By Lehlohonolo Lehana.
The family of South Africa’s ambassador to France Nathi Mthethwa have called for a full investigation by French police and South Africa’s Department of International Relations and Cooperation into the circumstances leading to his death.
Mthethwa was found dead at the Hyatt hotel in Paris on Tuesday.
He had been reported missing on Monday evening, after his wife said she received a worrying message from him “in which he apologized and expressed his intention to take his own life,” Paris prosecutor Laure Beccuau said in a statement.
On Tuesday morning, a security guard at the Hyatt hotel discovered Mthethwa’s body in the inner courtyard, Beccuau said, adding an investigation has been opened.
Mthethwa had booked a room on the 22nd floor of the hotel, where the window’s safety mechanism had been forced open, Beccuau said. The statement said investigators found no signs of a struggle, nor traces of medication or illegal drugs.
Speaking to the media at the Mthethwa’s home in KwaMbonambi, outside Empangeni in KwaZulu-Natal, family spokesperson Khulekani Mthethwa, said the family was not buying the reports of a potential suicide, saying there were mysterious circumstances leading to the Ambassador’s death.
Khulekani said the family wanted to know where Mthethwa’s security detail was from the time he was missing until his death.
He said that Mthethwa was a brave man who ‘endured torture and all forms of brutality at the hands of the Apartheid police, therefore there was no way that he would taken his own life’.
“My brother would not have feared appearing in front of the Madlanga Commission to answer for any allegations against him. He was not a coward, as the family we dismiss any suggestion that he took his life to avoid going to the Commission.
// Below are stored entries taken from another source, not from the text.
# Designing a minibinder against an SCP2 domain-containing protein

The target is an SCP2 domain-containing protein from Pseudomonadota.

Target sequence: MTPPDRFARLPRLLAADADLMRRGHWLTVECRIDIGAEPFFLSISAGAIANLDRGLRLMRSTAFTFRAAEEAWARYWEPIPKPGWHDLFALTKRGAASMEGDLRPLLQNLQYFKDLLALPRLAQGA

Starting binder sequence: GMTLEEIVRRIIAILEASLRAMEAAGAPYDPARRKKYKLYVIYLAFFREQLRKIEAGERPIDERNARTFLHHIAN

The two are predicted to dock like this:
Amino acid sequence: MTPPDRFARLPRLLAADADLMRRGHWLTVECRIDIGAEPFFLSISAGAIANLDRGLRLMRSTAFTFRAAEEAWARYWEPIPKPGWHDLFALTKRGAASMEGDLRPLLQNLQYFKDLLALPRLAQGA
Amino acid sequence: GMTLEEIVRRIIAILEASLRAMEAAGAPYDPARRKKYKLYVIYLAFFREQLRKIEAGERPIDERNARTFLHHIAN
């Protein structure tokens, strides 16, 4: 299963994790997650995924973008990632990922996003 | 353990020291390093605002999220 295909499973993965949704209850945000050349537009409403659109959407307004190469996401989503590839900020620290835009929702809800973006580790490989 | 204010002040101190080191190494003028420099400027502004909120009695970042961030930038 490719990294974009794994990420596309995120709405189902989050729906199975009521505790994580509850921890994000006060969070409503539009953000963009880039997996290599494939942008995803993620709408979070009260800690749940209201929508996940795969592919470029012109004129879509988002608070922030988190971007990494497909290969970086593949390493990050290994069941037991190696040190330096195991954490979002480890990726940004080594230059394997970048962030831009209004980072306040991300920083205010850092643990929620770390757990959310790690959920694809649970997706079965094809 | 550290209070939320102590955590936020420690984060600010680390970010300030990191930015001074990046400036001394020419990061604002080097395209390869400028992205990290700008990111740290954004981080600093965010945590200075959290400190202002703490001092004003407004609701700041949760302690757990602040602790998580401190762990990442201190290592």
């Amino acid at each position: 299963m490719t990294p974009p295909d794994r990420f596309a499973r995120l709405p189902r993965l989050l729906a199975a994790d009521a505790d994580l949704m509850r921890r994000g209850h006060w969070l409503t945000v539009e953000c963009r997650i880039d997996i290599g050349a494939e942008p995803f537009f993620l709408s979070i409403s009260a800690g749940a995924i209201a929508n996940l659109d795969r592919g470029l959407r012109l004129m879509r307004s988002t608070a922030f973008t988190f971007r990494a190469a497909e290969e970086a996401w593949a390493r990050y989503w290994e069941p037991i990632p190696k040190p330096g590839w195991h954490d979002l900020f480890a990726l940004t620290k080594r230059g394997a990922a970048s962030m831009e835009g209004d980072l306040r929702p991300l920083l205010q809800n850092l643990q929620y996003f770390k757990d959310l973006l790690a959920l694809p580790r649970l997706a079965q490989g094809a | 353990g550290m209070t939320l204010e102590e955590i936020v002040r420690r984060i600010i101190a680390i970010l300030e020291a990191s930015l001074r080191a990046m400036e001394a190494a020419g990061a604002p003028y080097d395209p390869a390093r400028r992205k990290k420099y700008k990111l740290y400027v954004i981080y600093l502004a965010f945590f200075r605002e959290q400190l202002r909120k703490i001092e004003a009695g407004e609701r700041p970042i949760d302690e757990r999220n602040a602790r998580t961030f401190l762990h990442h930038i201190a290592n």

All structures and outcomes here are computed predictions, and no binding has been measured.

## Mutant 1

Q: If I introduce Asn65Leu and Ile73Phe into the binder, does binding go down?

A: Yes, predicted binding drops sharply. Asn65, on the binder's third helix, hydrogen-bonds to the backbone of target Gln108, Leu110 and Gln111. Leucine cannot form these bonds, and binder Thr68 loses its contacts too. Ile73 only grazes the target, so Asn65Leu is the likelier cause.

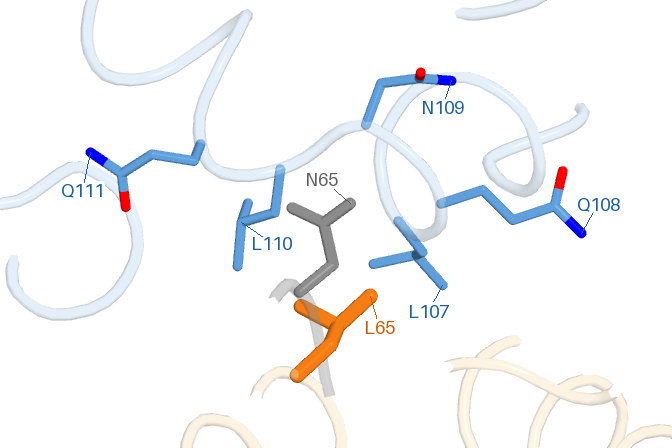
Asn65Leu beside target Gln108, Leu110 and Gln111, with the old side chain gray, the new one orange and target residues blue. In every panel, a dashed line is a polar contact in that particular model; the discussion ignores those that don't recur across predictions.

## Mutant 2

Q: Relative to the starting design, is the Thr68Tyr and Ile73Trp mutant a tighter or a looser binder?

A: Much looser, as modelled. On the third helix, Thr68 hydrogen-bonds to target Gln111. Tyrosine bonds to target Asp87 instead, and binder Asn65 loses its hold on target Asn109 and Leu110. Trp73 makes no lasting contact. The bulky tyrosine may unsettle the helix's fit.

All we are calling for is a thorough investigation of the mysterious circumstances around his death, especially as had security,” said Khulekani.
He said that he had spoken to Mthethwa twice on Monday, however, he refused to divulge the details of their conversation.
Mthethwa was a high-ranking member of the African National Congress, the party that brought in democratic rule in 1994 with Nelson Mandela as South Africa’s first black president.
He had been serving as South Africa’s ambassador to Paris since December 2023, and had previously been in government as police minister and also arts and culture minister.